Answer
(a) $\omega = 0.120~rad/s$
(b) $K = 3.20\times 10^{-4}~J$
(c) The kinetic energy comes from the work done by the bug during the jump.
Work Step by Step
(a) We can use conservation of angular momentum to solve this question. Since the initial angular momentum of the system is zero, the magnitude of the bug's angular momentum and the magnitude of the bar's angular momentum will be equal. Let $M$ be the mass of the bar and let $m$ be the mass of the bug.
$I\omega = mvr$
$\frac{1}{3}ML^2\omega = mvL$
$\omega = \frac{3mv}{ML}$
$\omega = \frac{(3)(0.0100~kg)(0.200~m/s)}{(0.0500~kg)(1.00~m)}$
$\omega = 0.120~rad/s$
(b) We can find the total kinetic energy of the system.
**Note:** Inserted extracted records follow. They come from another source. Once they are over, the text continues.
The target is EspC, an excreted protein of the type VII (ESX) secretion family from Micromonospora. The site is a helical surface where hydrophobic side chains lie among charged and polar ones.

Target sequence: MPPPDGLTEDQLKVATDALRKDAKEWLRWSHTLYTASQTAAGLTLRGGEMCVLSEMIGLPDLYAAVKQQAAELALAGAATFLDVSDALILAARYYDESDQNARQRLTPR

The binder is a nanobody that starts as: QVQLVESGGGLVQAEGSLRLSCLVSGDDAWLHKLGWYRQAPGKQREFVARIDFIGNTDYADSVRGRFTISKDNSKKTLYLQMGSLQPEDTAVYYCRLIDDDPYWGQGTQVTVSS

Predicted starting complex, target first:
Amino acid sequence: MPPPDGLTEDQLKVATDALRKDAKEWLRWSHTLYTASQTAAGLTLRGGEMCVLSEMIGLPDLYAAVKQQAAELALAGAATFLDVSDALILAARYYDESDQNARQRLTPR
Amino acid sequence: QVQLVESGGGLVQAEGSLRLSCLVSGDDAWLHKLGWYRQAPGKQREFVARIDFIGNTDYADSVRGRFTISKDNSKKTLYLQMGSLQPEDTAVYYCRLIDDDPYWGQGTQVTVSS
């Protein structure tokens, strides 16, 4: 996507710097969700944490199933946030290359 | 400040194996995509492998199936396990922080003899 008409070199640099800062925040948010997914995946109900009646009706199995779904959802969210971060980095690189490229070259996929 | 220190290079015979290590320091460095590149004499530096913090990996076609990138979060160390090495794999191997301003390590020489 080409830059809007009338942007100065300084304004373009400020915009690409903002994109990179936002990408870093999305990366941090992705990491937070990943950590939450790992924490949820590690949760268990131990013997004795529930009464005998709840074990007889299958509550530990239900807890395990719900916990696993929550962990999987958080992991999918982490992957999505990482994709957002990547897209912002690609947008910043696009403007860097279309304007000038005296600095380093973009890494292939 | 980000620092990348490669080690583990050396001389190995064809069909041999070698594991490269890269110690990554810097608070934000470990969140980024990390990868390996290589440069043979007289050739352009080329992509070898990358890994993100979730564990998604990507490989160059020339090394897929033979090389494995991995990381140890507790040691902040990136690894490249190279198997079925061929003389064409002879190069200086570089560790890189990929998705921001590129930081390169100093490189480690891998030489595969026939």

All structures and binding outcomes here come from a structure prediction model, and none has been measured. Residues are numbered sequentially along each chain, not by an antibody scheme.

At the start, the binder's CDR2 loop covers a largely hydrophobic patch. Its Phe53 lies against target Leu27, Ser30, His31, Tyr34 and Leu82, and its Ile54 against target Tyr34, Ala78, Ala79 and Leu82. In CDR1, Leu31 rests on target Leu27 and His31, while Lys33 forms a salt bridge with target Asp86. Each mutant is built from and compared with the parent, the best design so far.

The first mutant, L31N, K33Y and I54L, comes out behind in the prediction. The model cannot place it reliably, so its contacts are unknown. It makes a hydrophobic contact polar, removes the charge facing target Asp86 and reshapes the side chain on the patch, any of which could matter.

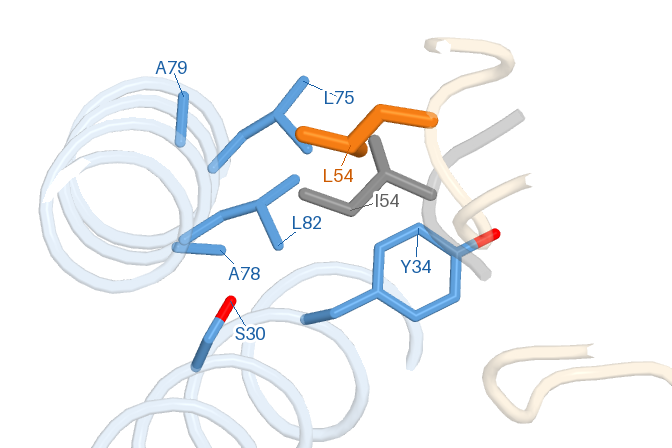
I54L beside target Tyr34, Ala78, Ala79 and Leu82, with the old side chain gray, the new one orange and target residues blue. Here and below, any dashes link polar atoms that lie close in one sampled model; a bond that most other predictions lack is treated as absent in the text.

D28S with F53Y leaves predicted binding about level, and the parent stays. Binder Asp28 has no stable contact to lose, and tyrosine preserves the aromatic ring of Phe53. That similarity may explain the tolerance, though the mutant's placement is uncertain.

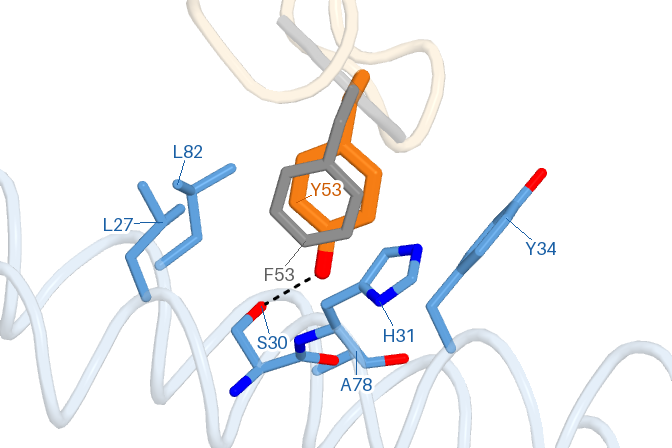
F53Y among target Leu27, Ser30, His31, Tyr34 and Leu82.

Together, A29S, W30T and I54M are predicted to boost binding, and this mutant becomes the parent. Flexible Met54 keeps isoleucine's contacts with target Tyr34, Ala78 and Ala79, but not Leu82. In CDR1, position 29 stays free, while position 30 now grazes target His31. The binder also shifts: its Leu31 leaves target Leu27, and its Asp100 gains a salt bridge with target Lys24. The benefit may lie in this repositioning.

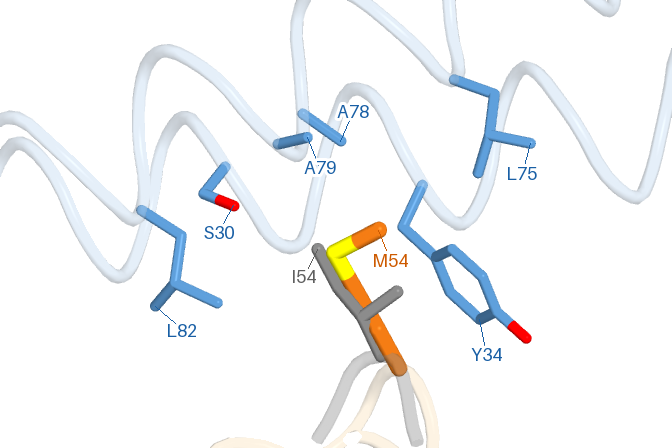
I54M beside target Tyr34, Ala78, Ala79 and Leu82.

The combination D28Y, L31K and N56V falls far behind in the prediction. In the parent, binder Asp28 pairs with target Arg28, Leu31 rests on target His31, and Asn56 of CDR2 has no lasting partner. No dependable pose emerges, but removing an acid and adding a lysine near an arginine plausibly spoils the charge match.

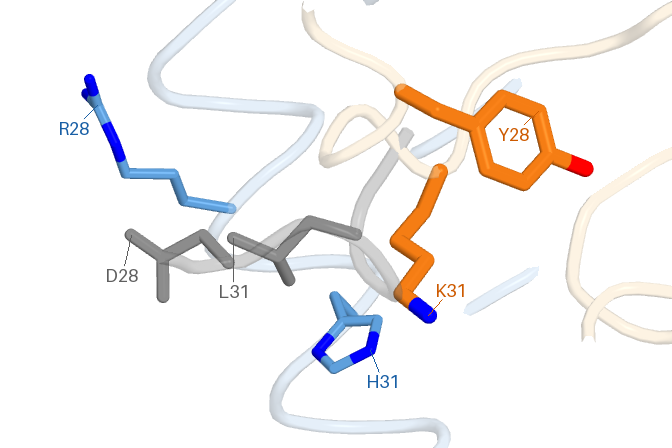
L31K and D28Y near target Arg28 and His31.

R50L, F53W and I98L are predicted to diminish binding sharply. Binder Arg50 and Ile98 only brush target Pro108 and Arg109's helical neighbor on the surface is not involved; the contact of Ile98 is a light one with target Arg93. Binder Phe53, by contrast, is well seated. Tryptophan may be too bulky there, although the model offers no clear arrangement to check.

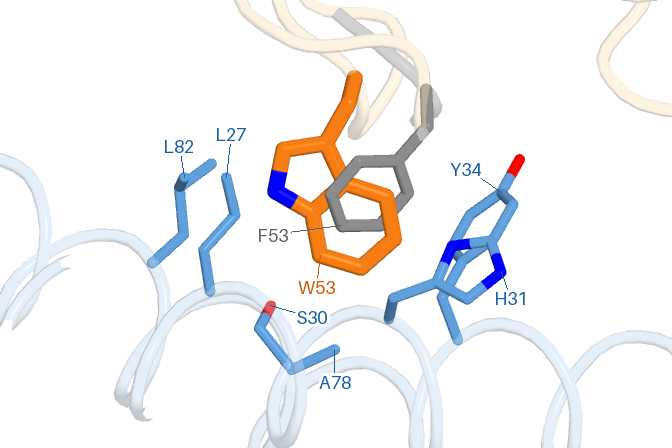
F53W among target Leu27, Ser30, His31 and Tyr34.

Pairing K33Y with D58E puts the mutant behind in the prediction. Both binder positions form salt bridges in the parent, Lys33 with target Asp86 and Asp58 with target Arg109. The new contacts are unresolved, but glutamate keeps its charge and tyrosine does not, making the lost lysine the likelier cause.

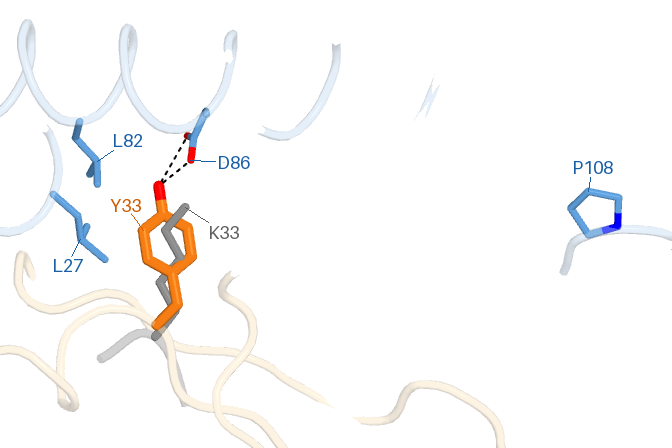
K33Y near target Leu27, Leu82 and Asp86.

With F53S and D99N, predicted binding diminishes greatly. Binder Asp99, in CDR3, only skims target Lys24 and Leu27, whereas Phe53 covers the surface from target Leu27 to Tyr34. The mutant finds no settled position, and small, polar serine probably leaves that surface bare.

$K = \frac{1}{2}I\omega^2+\frac{1}{2}mv^2$
$K = \frac{1}{2}(\frac{1}{3}ML^2)\omega^2+\frac{1}{2}mv^2$
$K = \frac{1}{6}(0.0500~kg)(1.00~m)^2(0.120~rad/s)^2+\frac{1}{2}(0.0100~kg)(0.200~m/s)^2$
$K = 3.20\times 10^{-4}~J$
(c) The kinetic energy comes from the work done by the bug during the jump.